Если не искать глубин и подтекстов, если считывать в пьесе Островского только верхний слой, то сказочка получилась весьма симпатичной. Сцену одели во все «ледяное» — пол из оргстекла, подсвеченного снизу, сверху свисают сосульки, похожие на органные трубы и одновременно на свирели пастушка Леля (сценограф — Мария Утробина, свет  — Дамир Исмагилов): они полифункциональны — из них складываются и крыши Берендеевых домов. В этом пустоватом холодном пространстве существуют веселые обитатели слободки — преимущественно в светлых одеяниях в народном стиле, сюда же прилетают весенние серо-бурые пташки, на трапеции с колосников спускается и Весна — румяная и вся в цветах. Помимо нее, на преимущественно пастельном фоне ярким цветком-доминантой цветет буйная красавица Купава в ядовито-красном платье. Приближаясь к познанию великого чувства любви, Снегурочка ближе к финалу поверх своего белесого платья также наденет похожий огненный халат. Еще летает под колосниками чучело Масленицы — весьма эффектно, а вот таяние показано без затей, неинтересно и даже нелепо: Снегурочка постепенно опускается в лючок, а перед тем, как ему захлопнуться у нее над головой, ее венок, дар матери Весны, вышвыривают из-под сцены обратно наверх. В зале раздаются смешки — закономерно, поскольку постановщики не потрудились ни над чудесами, ни над метафорой.

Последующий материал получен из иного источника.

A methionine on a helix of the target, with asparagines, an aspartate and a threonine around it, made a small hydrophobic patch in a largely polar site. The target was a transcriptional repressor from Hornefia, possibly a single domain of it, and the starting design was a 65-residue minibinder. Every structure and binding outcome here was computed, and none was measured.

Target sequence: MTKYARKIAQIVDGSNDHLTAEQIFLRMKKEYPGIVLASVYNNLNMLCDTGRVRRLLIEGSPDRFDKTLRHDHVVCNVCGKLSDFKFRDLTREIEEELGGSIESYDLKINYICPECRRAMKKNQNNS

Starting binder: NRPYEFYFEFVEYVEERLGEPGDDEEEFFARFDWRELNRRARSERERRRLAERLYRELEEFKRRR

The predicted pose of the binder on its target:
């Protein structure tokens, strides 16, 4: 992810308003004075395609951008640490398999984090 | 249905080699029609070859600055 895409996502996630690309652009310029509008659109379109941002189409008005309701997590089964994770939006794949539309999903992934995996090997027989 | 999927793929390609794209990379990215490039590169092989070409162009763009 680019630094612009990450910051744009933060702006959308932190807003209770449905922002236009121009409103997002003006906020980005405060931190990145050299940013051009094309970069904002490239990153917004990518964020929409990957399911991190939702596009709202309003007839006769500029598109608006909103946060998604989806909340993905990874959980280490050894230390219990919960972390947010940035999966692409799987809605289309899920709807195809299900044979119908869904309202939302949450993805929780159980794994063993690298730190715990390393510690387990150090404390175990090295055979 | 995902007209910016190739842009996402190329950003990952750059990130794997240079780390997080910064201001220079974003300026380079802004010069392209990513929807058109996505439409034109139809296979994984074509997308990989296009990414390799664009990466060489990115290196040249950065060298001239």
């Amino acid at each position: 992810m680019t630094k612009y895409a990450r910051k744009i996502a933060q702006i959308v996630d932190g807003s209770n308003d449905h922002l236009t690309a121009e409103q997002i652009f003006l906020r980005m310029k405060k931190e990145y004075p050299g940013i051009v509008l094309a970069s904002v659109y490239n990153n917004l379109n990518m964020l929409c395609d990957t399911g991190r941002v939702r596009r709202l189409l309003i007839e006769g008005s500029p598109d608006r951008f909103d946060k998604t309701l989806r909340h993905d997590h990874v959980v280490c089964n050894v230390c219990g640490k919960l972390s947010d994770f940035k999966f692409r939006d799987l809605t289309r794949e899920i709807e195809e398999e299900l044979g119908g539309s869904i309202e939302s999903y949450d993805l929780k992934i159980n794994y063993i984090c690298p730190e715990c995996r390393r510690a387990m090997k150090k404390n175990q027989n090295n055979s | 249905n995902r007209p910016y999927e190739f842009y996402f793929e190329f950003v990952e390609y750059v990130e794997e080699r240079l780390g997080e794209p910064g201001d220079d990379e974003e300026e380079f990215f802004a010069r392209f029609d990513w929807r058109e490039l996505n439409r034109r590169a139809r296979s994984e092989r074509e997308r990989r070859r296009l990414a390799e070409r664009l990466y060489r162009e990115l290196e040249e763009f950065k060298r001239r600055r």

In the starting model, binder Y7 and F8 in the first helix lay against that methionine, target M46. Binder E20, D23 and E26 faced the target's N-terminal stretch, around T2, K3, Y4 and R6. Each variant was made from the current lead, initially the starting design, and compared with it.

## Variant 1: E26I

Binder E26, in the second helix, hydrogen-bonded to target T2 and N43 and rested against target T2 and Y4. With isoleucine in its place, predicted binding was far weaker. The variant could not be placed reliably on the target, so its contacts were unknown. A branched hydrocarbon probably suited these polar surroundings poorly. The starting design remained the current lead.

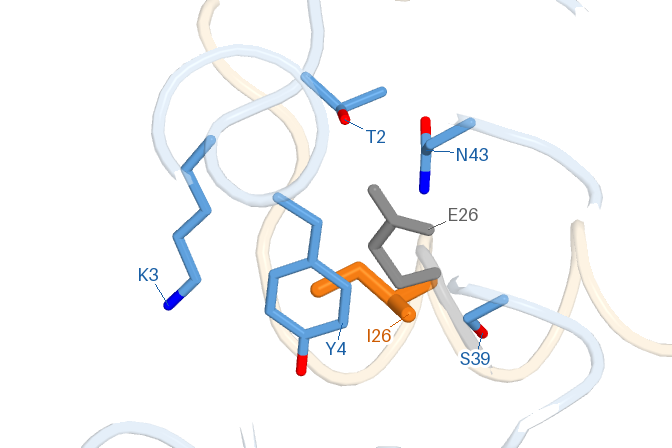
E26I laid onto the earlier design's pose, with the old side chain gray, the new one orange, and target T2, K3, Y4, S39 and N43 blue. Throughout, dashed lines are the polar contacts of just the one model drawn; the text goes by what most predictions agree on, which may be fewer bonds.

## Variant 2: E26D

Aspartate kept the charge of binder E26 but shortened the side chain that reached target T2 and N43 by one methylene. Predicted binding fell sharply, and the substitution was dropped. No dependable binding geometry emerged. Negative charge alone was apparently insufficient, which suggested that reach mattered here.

В драматических актерских работах заметна немалая дистанция между легкими, ироничными и пластичными мастерами — Ириной Муравьевой (Бобылиха), Владимиром Носиком (Бобыль), Михаилом Филипповым (Берендей) — и молодыми красавицами Анастасией Ермошиной (Снегурочка), Алиной Колесниковой (Купава), Ольгой Абрамовой (Весна), которые говорят с ультрасовременными интонациями, мешающими поверить в правдоподобие создаваемых ими сказочных образов. Где-то посередине зрелый и брутальный Мизгирь Андрея Чубченко — своего рода мостик среднего поколения, несколько примиряющий антагонизм актерских манер.

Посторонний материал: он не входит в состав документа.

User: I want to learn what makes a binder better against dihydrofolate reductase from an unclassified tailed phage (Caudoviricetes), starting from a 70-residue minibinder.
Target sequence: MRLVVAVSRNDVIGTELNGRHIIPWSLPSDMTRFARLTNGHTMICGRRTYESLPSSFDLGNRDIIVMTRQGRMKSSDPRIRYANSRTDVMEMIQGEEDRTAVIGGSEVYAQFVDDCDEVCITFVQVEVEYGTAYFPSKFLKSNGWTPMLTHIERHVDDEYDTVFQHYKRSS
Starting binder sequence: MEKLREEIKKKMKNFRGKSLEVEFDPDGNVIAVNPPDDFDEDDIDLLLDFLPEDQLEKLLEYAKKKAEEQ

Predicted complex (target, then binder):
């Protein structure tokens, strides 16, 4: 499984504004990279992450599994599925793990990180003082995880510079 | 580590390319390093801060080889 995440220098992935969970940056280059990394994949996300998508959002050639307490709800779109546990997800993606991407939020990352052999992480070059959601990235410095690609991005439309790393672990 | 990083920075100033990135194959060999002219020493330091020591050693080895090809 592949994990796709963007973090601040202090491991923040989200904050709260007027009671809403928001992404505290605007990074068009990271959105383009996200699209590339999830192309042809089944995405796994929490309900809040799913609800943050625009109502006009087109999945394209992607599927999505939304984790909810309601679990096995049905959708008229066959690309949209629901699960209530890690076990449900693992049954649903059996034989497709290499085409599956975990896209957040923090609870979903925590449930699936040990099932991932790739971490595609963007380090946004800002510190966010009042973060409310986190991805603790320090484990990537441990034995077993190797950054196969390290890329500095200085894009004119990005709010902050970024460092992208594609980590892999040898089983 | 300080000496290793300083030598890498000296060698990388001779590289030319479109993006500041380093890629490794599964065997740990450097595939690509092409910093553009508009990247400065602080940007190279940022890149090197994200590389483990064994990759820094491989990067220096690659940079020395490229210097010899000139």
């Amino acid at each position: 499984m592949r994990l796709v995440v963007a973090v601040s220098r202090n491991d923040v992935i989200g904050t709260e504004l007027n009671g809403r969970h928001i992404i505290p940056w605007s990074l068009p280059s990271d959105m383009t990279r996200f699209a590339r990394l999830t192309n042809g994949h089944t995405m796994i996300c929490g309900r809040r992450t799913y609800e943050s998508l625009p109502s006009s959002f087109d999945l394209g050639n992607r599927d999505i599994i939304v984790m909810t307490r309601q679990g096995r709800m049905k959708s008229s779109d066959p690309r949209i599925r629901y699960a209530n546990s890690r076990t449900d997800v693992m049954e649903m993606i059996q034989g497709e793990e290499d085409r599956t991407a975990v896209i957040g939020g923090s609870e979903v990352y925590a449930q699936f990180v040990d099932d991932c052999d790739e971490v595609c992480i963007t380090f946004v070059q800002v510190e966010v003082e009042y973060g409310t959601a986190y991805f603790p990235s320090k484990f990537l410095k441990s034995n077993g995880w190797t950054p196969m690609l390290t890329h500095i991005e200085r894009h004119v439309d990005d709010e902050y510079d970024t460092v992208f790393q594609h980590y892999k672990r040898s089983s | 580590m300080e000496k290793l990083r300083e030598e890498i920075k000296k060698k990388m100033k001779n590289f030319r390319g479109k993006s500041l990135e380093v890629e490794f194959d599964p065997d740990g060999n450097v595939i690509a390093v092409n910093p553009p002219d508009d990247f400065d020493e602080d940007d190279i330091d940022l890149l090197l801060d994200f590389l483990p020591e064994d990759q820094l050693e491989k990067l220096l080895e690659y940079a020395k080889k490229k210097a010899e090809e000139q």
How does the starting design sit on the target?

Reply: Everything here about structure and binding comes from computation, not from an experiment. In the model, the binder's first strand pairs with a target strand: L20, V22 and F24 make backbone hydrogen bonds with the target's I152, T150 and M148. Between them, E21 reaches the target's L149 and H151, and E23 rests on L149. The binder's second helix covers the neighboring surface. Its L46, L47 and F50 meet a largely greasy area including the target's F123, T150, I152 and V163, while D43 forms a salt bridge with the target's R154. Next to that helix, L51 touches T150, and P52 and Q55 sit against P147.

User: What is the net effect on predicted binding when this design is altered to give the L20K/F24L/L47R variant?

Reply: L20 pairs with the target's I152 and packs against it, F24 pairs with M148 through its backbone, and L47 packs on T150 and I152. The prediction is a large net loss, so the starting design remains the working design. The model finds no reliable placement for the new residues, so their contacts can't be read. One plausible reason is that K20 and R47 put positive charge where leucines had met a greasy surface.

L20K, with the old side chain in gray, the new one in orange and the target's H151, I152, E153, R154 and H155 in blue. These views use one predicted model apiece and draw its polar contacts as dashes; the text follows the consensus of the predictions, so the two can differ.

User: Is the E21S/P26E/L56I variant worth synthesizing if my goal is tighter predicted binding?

Поющих персонажей немного — Мороз, оказывающийся вопреки ожиданиям тенором (его поет и играет Константин Артемьев), привычное контральто Лель (Алина Черташ), бросающий вызов Лелю слобожанин Брусило (задорный тенор Иван Максимейко) — он хочет потягаться с признанным дамским угодником и поискать любовных утех. Солисты Большого качественно озвучивают сольные номера Чайковского, а большего от их персонажей и не требуется — образы нарисованы вокальными средствами и весьма удачно. Кроме сольных партий, немало хоров и симфонических антрактов, в том числе танцевальных. За счет этого действо оказывается смещенным от драмы в сторону музыкального спектакля, так что трудно назвать работу Чайковского всего лишь музыкой к пьесе: она стоит где-то на полпути к полноценной музыкальной драме. Коллективы и солисты Большого под водительством молодого маэстро Ивана Никифорчина радуют высоким качеством исполнения и представляют не самую известную музыку русского гения выразительно и прочувствованно.

Фотографии: Дамир Юсупов / предоставлены Большим театром.